Winona State announces new public health nutrition major


(12/2/2020)

Winona State University is announcing the addition of a new public health nutrition major, making it the only institution in Minnesota that offers an undergraduate degree in the field. The new emphasis augments the only four-year undergraduate program in public health in the Minnesota State System, adding to the three existing emphases: health administration, epidemiology and community health. Students will learn to address nutritional needs of communities and diverse populations, an essential demand especially in light of the COVID-19 pandemic, during which food insecurity and other nutrition concerns have grown. Since the birth of WSU’s public health program in 2012, it has more than doubled in size and continues to grow to meet the demands of students.

The new program was created in direct response to student requests, as there has been frequent and consistent feedback from students in WSU’s existing nutrition minor, housed in WSU’s Health, Exercise and Rehabilitative Sciences (HERS) department, who wanted an option for a nutrition major program. The program will offer strong preparation for graduates looking to enter the public health work force directly after college. It will also position students wishing to pursue a master’s degree on the path to become registered dietitian/nutritionists.

In addition to core classes taken by all public health majors, public health nutrition students will receive curriculum and experiences that are needed for high demand jobs. The program will prepare students for careers that promote healthy food habits and food access within communities. Students will learn the fundamentals of nutritional biochemistry and apply them in specialized nutrition courses. They will explore food cultures, belief systems and other factors that influence food decisions around the world.

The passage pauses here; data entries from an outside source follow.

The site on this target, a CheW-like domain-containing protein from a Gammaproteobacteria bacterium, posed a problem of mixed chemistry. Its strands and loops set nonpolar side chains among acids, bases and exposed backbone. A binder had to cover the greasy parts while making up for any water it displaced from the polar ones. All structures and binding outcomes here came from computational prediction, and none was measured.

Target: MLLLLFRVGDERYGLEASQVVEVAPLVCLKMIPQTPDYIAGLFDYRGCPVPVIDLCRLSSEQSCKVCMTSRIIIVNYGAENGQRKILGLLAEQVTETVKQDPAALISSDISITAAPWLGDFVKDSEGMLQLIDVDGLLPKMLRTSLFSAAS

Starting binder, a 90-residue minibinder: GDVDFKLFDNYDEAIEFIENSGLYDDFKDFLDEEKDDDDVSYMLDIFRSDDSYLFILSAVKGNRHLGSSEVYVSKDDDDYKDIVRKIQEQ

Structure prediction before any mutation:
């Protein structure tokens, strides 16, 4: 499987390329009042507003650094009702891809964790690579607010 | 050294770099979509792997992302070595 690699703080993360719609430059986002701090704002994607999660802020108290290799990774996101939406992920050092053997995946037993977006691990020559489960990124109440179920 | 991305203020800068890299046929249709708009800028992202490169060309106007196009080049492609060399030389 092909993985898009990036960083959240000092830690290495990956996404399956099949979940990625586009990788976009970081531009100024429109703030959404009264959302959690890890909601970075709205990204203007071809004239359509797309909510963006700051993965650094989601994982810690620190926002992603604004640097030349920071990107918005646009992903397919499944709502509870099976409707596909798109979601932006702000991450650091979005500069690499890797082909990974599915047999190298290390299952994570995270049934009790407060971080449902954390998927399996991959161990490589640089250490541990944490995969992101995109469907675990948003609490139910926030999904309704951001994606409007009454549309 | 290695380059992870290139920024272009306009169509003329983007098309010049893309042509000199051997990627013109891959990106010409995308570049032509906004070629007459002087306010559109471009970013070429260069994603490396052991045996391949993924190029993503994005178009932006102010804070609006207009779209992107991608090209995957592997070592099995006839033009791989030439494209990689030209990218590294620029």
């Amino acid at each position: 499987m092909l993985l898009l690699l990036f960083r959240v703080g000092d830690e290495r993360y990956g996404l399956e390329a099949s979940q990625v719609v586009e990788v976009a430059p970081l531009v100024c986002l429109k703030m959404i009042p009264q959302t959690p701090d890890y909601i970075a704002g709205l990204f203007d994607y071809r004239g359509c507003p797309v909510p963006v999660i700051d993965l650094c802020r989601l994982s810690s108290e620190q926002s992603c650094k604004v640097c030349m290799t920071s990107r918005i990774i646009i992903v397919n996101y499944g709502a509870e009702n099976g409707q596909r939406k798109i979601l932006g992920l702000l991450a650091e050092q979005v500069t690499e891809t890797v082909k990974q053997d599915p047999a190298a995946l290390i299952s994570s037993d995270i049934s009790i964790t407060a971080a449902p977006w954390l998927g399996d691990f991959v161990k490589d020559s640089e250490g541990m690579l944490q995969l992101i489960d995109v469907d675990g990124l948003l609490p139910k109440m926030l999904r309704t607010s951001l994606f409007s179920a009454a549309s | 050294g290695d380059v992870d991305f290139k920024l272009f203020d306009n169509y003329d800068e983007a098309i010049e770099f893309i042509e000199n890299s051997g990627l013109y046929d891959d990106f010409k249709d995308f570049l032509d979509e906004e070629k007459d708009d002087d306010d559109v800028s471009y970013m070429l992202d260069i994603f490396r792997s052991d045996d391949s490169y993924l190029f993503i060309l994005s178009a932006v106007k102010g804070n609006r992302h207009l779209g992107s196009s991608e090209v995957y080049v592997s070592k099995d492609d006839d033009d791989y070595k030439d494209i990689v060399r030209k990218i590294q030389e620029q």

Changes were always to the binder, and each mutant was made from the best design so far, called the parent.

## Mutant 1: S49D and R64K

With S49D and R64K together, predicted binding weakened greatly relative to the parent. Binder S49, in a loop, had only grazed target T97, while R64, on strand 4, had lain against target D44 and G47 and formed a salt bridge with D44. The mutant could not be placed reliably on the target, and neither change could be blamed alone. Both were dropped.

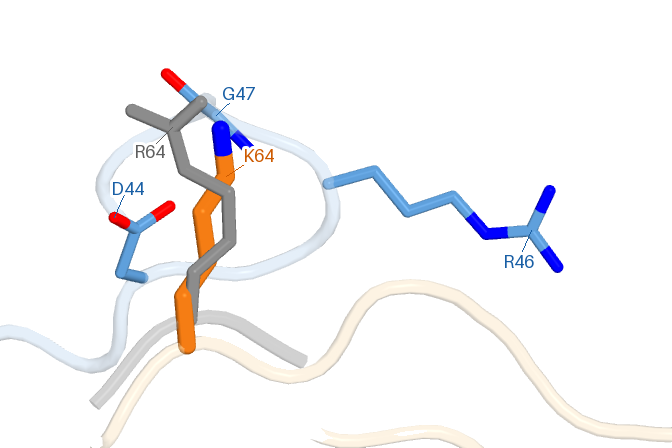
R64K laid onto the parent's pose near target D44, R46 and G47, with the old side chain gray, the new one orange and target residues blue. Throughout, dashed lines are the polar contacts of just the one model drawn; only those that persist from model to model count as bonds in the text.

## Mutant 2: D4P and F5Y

WSU’s new public health nutrition program comes at a time when uncertainties about access to food and other essentials are at an all-time high. Since the current global pandemic started, food security has deteriorated, leaving vulnerable populations disproportionately impacted by disrupted to access safe, nutritious and culturally appropriate foods. To combat these occurrences, many different nutrition programs across the country have been created, implemented, or altered. It’s this type of work which graduates of WSU’s public health nutrition program will be prepared to take on, making this major essential to the overall program and field of public health.